**Work item:**
Repeat only the lines from the one that contains "Every structure and" through the final line of the listing below, exactly, please, without pictures.

**Supplied entries:**
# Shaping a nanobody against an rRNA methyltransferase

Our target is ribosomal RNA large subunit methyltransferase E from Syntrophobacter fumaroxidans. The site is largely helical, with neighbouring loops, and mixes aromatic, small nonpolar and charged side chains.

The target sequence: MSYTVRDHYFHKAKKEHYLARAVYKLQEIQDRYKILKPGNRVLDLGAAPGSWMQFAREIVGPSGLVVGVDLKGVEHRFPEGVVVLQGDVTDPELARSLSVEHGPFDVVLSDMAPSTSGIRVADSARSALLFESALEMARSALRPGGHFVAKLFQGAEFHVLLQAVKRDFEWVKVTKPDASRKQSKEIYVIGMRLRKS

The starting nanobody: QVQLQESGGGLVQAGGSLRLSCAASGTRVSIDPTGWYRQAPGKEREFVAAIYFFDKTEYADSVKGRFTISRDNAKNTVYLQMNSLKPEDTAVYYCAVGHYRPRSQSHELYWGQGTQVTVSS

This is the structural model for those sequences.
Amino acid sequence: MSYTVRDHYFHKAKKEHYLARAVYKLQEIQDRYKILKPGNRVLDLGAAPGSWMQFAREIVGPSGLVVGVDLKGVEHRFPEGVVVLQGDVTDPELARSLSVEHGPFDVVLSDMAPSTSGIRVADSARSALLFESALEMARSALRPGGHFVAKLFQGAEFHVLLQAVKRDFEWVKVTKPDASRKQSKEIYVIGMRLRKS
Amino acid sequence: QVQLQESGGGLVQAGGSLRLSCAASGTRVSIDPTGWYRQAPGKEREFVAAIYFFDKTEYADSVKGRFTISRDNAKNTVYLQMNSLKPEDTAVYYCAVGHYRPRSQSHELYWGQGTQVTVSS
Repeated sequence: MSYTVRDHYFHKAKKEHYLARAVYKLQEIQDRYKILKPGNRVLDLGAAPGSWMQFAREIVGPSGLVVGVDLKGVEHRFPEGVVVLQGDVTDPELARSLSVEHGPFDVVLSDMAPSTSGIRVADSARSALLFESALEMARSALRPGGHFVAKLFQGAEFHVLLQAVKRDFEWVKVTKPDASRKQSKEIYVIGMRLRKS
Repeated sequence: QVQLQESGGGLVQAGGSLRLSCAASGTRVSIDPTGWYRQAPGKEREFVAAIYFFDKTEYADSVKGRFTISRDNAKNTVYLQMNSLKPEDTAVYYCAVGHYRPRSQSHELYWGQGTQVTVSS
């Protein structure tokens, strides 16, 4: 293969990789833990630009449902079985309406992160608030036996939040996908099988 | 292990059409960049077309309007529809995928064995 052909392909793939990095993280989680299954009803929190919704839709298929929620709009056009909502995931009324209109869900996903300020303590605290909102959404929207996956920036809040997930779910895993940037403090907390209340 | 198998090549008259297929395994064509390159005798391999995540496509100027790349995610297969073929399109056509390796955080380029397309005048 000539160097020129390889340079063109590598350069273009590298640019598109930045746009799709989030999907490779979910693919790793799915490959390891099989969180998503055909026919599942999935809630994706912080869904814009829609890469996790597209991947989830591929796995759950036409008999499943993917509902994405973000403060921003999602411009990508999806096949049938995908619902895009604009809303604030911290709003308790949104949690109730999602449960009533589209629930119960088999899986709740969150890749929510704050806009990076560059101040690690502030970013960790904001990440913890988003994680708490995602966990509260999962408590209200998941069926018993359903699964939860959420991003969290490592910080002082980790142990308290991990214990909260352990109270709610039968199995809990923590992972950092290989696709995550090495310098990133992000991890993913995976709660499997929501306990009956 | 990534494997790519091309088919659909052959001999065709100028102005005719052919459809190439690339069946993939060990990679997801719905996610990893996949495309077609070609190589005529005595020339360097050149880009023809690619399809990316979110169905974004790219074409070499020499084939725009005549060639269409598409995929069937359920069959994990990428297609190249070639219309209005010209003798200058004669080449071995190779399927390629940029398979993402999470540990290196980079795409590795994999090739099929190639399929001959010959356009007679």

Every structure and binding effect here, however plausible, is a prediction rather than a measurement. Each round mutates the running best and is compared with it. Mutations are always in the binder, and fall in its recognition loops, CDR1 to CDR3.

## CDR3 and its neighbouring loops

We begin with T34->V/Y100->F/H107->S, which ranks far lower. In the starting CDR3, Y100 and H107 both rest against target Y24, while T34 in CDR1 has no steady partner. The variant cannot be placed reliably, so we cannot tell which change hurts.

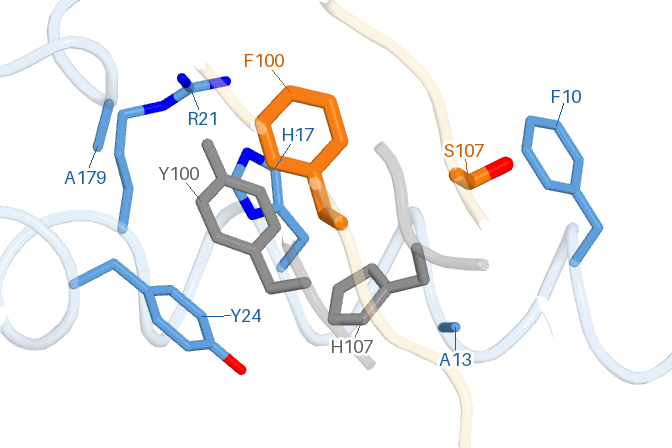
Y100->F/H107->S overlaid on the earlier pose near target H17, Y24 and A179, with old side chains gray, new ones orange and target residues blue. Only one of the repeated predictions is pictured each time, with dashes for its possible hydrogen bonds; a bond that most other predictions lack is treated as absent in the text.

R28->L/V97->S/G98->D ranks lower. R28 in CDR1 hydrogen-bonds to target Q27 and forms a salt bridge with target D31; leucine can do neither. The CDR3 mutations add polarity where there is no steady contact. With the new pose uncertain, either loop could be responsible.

**Task result:**
Every structure and binding effect here, however plausible, is a prediction rather than a measurement. Each round mutates the running best and is compared with it. Mutations are always in the binder, and fall in its recognition loops, CDR1 to CDR3.

## CDR3 and its neighbouring loops

We begin with T34->V/Y100->F/H107->S, which ranks far lower. In the starting CDR3, Y100 and H107 both rest against target Y24, while T34 in CDR1 has no steady partner. The variant cannot be placed reliably, so we cannot tell which change hurts.

Y100->F/H107->S overlaid on the earlier pose near target H17, Y24 and A179, with old side chains gray, new ones orange and target residues blue. Only one of the repeated predictions is pictured each time, with dashes for its possible hydrogen bonds; a bond that most other predictions lack is treated as absent in the text.

R28->L/V97->S/G98->D ranks lower. R28 in CDR1 hydrogen-bonds to target Q27 and forms a salt bridge with target D31; leucine can do neither. The CDR3 mutations add polarity where there is no steady contact. With the new pose uncertain, either loop could be responsible.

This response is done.